Member of the New Jersey General Assembly from the 4th district
- In office January 13, 2004 – January 8, 2008 Serving with Robert J. Smith II, Paul D. Moriarty
- Preceded by: Stephen Altamuro
- Succeeded by: Sandra Love

Personal details
- Born: February 28, 1967 (age 59)
- Party: Democratic Party
- Spouse: Michelle Mayer (m. 2015)
- Alma mater: Rutgers University–Camden

= David R. Mayer =

American politician

David R. Mayer (born February 28, 1967) is an American Democratic Party politician and the current mayor of Gloucester Township, New Jersey.

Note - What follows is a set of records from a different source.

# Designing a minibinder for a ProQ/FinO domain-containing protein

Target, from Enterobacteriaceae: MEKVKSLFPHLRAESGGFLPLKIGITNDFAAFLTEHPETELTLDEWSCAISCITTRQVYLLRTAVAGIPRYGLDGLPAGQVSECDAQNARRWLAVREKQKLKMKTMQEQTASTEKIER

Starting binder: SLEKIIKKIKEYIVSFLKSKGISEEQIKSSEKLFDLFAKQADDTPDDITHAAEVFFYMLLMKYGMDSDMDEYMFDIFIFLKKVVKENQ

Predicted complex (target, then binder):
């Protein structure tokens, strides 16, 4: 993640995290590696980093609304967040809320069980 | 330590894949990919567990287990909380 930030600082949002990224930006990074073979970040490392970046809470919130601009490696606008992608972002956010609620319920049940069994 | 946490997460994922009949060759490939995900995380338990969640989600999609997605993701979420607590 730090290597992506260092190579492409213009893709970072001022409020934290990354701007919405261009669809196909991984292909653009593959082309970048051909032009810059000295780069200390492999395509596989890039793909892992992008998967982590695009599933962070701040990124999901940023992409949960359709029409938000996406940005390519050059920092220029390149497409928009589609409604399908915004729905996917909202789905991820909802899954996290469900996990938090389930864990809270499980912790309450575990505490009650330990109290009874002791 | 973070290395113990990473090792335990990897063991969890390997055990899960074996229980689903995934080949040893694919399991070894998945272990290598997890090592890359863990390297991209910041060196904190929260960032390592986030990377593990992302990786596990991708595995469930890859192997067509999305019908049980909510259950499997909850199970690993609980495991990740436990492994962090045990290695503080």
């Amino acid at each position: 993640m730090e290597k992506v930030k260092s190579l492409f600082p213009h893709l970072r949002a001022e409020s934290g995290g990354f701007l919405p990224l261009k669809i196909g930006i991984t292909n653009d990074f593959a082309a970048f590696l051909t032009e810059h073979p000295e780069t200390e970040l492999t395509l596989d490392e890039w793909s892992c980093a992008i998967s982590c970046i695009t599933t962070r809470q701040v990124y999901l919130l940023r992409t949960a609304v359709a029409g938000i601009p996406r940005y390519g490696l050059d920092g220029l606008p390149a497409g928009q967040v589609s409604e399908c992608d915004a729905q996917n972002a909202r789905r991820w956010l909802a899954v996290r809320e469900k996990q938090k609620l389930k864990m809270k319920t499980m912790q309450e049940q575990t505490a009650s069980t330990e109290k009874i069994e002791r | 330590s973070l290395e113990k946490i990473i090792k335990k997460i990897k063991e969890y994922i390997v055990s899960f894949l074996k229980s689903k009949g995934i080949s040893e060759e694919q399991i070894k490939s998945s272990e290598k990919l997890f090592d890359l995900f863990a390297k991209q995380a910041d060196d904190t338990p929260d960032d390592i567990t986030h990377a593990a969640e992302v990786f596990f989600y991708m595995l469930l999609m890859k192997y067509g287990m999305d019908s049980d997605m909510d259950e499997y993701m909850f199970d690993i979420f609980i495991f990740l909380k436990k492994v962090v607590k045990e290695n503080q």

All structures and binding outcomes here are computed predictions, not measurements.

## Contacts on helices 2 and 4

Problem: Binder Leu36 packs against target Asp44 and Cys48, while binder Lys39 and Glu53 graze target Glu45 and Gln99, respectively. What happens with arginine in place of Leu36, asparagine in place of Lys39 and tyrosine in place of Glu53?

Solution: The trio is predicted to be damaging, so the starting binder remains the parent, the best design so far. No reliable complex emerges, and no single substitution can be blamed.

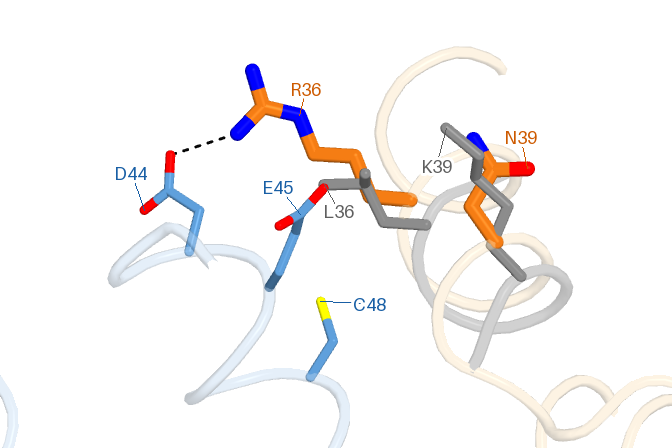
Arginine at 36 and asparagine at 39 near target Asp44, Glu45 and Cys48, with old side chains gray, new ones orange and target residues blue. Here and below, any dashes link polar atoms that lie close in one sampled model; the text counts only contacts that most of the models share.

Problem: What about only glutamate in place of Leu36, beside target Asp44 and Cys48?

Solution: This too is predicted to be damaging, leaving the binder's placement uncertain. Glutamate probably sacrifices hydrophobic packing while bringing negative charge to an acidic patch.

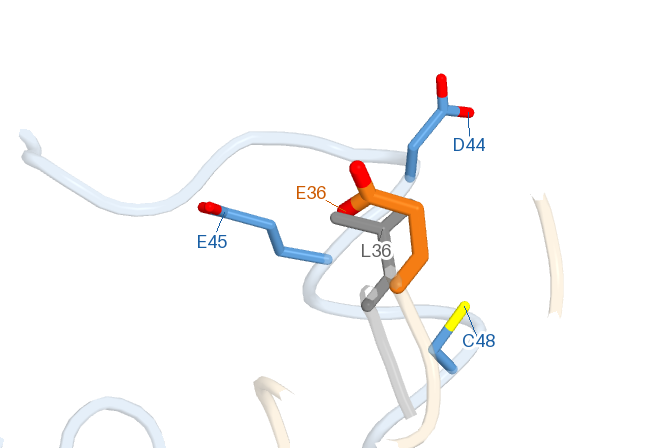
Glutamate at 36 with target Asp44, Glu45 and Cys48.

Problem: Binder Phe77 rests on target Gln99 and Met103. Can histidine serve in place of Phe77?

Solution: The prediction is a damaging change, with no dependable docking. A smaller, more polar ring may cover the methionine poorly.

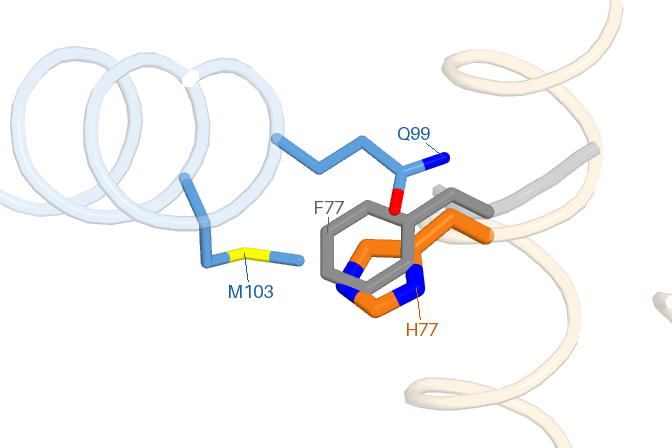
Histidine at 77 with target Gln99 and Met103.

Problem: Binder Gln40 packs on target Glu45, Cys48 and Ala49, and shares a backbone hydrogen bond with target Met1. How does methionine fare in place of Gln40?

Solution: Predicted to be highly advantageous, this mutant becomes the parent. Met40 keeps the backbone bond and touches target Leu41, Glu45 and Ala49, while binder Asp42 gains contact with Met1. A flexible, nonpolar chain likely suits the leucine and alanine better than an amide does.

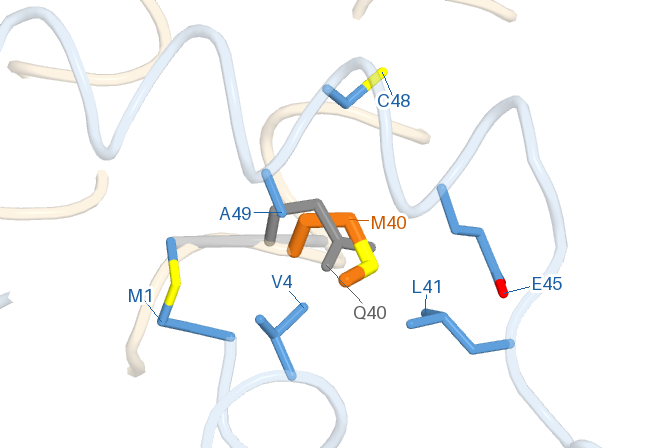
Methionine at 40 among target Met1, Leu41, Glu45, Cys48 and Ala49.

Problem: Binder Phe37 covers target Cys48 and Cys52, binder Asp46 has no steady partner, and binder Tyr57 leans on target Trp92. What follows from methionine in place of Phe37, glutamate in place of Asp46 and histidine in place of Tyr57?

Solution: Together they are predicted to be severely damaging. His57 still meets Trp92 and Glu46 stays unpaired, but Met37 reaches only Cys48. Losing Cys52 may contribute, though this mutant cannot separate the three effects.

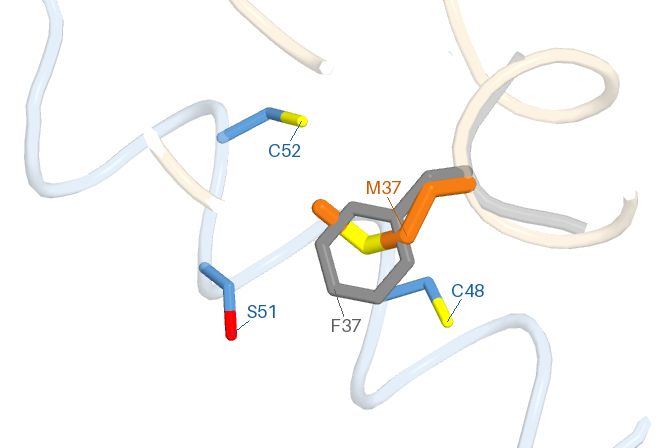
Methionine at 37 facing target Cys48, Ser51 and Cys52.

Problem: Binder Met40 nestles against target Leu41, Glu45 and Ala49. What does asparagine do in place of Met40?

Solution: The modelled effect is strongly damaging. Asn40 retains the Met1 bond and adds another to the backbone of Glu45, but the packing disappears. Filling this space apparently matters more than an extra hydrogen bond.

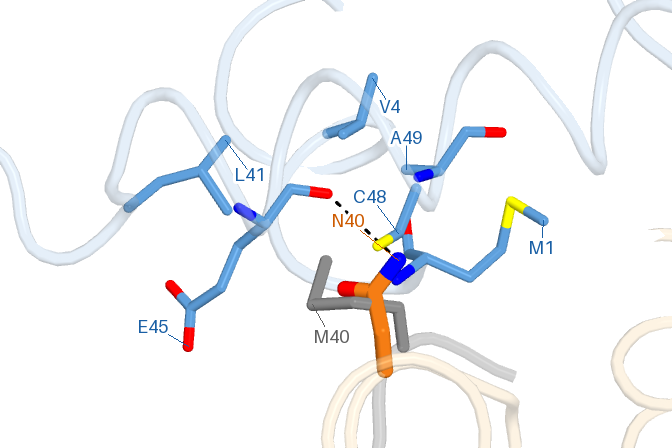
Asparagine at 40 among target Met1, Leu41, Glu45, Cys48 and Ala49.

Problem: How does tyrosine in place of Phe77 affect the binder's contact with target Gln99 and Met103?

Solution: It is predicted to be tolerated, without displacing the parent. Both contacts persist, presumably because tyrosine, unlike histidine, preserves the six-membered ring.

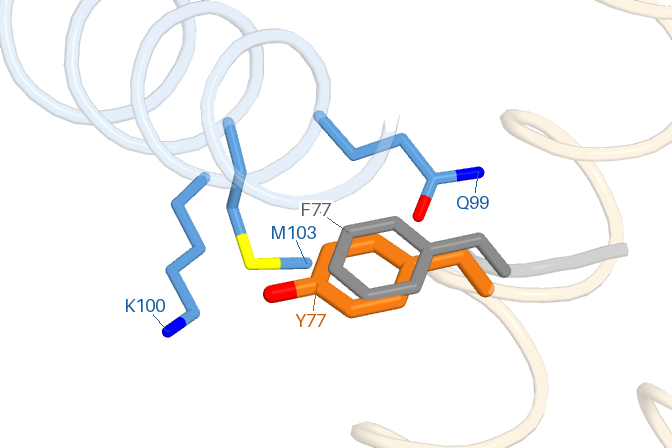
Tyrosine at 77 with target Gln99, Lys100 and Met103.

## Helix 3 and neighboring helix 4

Mayer served in the New Jersey General Assembly from 2004 to 2008, where he represented the 4th Legislative District. He was a member of the General Assembly's Education Committee, Transportation and Public Works Committee, and the Intergovernmental Relations Commission.

Mayer served in the Camden County Clerk's Office from 1995 to 2003 as Chief of Staff. He was a member of the Gloucester Township Council from 2002 to 2003. From 1990 to 1995 he was the district director of U.S. Representative Robert Andrews’s District Office for the New Jersey's First Congressional District. Mayer taught courses in political science at Rowan University and in public administration at Rutgers University-Camden.

==Biography==
Mayer graduated from Rutgers University–Camden with a B.A. in Psychology and a M.P.A. in Public Policy. He was awarded a J.D. degree from Rutgers School of Law–Camden. He is a resident of the Blackwood section of Gloucester Township.

Mayer was elected mayor of Gloucester Township, New Jersey and took office on January 2, 2010. In 2015, he married Camden County Freeholder Michelle Gentek-Mayer.

Mayor Mayer is an adjunct professor at Rowan University, teaching courses on public administration, public policy, and political science.